Top of Records supplied
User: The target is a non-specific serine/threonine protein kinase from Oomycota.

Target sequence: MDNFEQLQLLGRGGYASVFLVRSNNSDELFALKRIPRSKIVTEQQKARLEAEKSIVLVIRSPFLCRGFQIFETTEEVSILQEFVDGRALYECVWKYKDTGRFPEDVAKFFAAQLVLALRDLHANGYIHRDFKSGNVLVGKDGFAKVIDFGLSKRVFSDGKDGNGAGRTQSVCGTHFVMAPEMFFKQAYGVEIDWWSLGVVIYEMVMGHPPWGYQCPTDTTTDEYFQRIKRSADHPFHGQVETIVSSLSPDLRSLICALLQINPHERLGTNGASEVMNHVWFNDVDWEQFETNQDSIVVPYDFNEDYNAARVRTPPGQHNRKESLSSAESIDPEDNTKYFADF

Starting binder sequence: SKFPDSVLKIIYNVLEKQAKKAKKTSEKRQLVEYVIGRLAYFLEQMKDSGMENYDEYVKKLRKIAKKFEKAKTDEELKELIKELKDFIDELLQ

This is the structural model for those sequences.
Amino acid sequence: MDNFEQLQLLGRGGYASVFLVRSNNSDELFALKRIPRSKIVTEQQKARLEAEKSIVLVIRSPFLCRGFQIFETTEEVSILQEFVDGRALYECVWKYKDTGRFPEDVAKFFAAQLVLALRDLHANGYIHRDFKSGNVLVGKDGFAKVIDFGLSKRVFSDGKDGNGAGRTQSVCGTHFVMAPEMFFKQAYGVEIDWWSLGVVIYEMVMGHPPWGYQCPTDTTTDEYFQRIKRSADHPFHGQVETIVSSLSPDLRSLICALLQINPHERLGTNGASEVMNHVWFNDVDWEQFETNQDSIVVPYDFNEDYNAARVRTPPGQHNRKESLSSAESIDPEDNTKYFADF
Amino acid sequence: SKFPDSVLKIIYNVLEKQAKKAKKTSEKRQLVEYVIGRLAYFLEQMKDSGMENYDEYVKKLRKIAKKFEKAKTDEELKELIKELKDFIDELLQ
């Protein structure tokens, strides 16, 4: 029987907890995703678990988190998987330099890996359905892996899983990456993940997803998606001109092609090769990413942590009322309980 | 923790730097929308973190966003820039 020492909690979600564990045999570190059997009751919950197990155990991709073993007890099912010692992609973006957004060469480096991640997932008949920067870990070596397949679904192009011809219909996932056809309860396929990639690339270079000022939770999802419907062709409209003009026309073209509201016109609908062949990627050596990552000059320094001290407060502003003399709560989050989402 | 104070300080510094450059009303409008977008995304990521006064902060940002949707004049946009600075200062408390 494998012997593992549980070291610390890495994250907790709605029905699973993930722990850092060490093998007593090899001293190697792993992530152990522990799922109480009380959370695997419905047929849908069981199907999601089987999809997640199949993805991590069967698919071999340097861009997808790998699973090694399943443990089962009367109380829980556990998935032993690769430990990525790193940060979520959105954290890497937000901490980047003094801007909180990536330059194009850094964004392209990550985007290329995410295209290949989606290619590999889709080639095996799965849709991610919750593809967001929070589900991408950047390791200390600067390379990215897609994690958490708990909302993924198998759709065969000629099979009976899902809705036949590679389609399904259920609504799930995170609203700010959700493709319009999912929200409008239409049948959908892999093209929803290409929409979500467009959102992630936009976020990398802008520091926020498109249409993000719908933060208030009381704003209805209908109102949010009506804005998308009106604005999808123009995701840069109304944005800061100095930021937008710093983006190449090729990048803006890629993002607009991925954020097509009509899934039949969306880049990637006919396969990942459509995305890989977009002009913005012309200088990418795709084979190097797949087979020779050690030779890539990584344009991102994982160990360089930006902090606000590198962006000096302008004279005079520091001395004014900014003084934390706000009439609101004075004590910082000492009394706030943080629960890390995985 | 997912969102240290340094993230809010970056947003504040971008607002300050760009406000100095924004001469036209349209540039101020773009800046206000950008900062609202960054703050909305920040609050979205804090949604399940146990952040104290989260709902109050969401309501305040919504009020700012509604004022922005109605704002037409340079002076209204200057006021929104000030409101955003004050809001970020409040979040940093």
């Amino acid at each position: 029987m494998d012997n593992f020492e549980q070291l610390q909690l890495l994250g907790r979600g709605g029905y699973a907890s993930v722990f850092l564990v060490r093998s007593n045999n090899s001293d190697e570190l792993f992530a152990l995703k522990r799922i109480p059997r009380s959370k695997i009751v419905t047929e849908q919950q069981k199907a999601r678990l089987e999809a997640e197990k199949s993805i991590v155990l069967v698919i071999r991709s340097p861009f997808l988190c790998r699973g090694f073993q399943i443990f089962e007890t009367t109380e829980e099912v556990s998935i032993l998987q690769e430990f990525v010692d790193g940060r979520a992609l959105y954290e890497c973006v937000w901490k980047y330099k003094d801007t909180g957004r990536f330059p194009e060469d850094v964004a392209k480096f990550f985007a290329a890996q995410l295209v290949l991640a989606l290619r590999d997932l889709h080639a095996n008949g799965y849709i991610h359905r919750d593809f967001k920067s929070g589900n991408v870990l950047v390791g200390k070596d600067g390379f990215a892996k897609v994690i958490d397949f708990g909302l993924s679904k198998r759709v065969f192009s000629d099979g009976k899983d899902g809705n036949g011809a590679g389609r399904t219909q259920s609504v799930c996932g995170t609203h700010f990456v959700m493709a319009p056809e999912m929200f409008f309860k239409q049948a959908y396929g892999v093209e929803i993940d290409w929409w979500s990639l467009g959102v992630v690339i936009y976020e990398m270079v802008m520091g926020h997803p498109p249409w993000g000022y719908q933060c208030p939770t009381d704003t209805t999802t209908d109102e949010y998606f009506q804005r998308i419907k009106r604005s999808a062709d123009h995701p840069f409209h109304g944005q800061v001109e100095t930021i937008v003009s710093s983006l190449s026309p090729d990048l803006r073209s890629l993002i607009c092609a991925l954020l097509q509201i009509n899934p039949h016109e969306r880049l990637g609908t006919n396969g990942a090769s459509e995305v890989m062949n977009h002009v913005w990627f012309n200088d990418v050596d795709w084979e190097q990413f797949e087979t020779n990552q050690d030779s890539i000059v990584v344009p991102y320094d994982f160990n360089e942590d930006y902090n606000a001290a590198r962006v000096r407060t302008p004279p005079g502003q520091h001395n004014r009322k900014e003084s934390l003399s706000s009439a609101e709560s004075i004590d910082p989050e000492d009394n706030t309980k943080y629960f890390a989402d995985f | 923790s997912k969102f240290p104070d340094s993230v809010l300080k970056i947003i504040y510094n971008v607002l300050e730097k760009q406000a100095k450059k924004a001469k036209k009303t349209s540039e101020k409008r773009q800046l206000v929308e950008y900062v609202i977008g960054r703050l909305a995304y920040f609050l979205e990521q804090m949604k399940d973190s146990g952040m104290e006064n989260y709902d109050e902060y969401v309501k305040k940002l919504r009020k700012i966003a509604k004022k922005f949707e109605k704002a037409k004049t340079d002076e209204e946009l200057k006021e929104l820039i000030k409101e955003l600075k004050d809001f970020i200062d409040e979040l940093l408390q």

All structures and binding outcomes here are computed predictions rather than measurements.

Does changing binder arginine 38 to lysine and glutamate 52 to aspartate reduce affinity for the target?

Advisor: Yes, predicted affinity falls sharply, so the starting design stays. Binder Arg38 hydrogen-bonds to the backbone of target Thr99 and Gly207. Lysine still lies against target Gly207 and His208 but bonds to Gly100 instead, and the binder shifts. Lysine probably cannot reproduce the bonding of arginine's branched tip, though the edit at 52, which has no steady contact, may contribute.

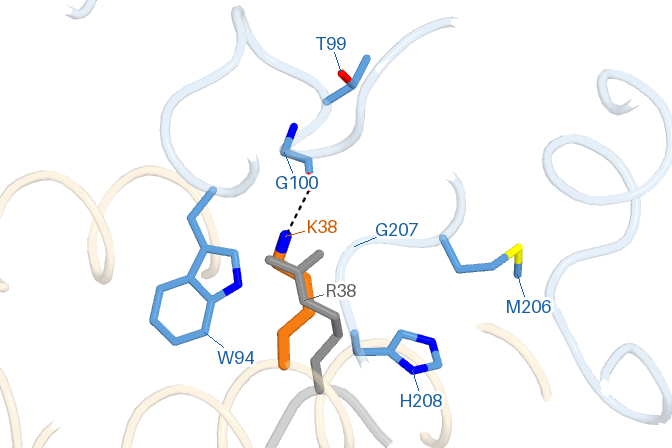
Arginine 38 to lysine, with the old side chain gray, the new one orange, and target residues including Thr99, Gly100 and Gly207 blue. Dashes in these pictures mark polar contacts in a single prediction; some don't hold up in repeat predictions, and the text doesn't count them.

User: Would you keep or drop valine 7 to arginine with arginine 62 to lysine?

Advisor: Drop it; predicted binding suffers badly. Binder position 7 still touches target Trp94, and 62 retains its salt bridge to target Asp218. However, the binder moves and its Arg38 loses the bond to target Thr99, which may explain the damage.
Bottom of Records supplied
* Instructions to follow
Restate word for word each line from the one containing "All structures and" through the end of the material, pictures excluded.

* Output
All structures and binding outcomes here are computed predictions rather than measurements.

Does changing binder arginine 38 to lysine and glutamate 52 to aspartate reduce affinity for the target?

Advisor: Yes, predicted affinity falls sharply, so the starting design stays. Binder Arg38 hydrogen-bonds to the backbone of target Thr99 and Gly207. Lysine still lies against target Gly207 and His208 but bonds to Gly100 instead, and the binder shifts. Lysine probably cannot reproduce the bonding of arginine's branched tip, though the edit at 52, which has no steady contact, may contribute.

Arginine 38 to lysine, with the old side chain gray, the new one orange, and target residues including Thr99, Gly100 and Gly207 blue. Dashes in these pictures mark polar contacts in a single prediction; some don't hold up in repeat predictions, and the text doesn't count them.

User: Would you keep or drop valine 7 to arginine with arginine 62 to lysine?

Advisor: Drop it; predicted binding suffers badly. Binder position 7 still touches target Trp94, and 62 retains its salt bridge to target Asp218. However, the binder moves and its Arg38 loses the bond to target Thr99, which may explain the damage.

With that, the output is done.